» **EXERCISE INSTRUCTIONS**:
Answer with a single number: the count of lines below that hold "PqqD".

BEGIN DATA EXCERPTS

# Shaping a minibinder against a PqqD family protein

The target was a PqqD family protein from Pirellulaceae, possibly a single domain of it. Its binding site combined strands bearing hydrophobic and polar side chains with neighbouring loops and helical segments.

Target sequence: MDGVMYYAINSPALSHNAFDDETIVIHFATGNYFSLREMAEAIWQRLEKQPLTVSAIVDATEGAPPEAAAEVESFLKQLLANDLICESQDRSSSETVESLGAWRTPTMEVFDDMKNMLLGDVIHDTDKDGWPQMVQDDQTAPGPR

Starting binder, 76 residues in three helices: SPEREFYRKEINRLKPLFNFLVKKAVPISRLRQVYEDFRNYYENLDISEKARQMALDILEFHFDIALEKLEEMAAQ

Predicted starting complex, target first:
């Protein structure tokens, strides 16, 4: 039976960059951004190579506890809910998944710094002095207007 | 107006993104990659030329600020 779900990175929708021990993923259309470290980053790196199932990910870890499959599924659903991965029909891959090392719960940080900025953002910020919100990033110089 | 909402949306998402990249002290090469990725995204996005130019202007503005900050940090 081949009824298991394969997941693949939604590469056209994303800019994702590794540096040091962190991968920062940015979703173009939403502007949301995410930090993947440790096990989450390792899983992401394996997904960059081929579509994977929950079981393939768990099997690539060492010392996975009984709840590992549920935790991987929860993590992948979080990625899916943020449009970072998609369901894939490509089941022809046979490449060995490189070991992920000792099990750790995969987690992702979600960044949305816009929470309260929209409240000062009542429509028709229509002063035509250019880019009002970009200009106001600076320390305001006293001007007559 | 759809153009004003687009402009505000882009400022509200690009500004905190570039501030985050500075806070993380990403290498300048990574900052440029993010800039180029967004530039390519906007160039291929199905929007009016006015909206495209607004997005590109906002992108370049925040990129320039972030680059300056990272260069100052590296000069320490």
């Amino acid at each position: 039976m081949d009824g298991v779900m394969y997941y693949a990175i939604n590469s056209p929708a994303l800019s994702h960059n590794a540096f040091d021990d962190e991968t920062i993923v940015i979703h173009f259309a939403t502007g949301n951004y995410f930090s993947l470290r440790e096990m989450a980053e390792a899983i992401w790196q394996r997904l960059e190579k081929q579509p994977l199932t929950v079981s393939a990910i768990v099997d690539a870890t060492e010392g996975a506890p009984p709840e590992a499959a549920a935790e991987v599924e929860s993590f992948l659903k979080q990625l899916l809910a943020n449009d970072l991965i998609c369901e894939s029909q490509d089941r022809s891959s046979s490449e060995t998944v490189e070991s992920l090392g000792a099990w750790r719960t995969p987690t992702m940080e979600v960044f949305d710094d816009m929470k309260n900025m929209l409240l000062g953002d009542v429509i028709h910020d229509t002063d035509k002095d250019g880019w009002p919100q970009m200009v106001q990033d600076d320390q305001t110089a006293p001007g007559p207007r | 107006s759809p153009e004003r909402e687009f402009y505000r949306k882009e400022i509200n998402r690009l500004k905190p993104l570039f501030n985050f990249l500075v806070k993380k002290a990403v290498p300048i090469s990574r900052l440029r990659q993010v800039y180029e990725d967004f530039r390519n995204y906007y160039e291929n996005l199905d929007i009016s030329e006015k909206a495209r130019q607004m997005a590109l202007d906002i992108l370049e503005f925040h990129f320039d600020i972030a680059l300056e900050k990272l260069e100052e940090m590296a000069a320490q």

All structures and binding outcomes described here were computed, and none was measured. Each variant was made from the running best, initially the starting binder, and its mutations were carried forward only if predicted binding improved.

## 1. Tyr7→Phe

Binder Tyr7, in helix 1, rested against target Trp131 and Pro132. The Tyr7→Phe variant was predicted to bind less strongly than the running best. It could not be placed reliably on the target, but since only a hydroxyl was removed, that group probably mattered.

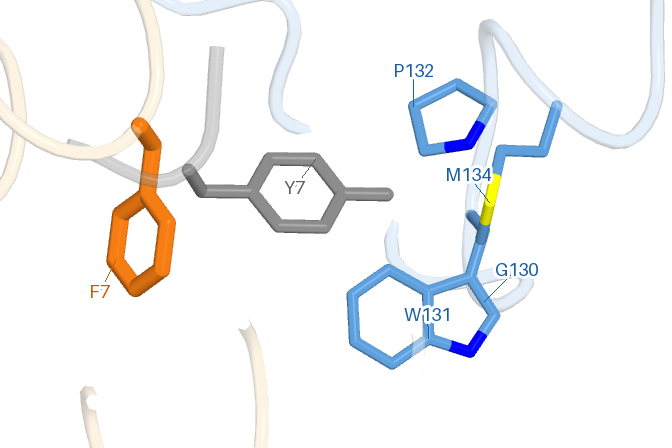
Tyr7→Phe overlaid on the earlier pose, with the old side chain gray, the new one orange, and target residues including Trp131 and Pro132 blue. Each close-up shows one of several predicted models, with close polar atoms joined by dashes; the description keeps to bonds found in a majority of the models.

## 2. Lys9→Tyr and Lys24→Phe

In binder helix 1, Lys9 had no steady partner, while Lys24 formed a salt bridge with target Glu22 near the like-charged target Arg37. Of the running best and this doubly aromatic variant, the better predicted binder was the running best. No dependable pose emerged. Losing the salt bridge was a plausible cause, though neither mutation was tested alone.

END DATA EXCERPTS

» **YOUR SOLUTION**:
2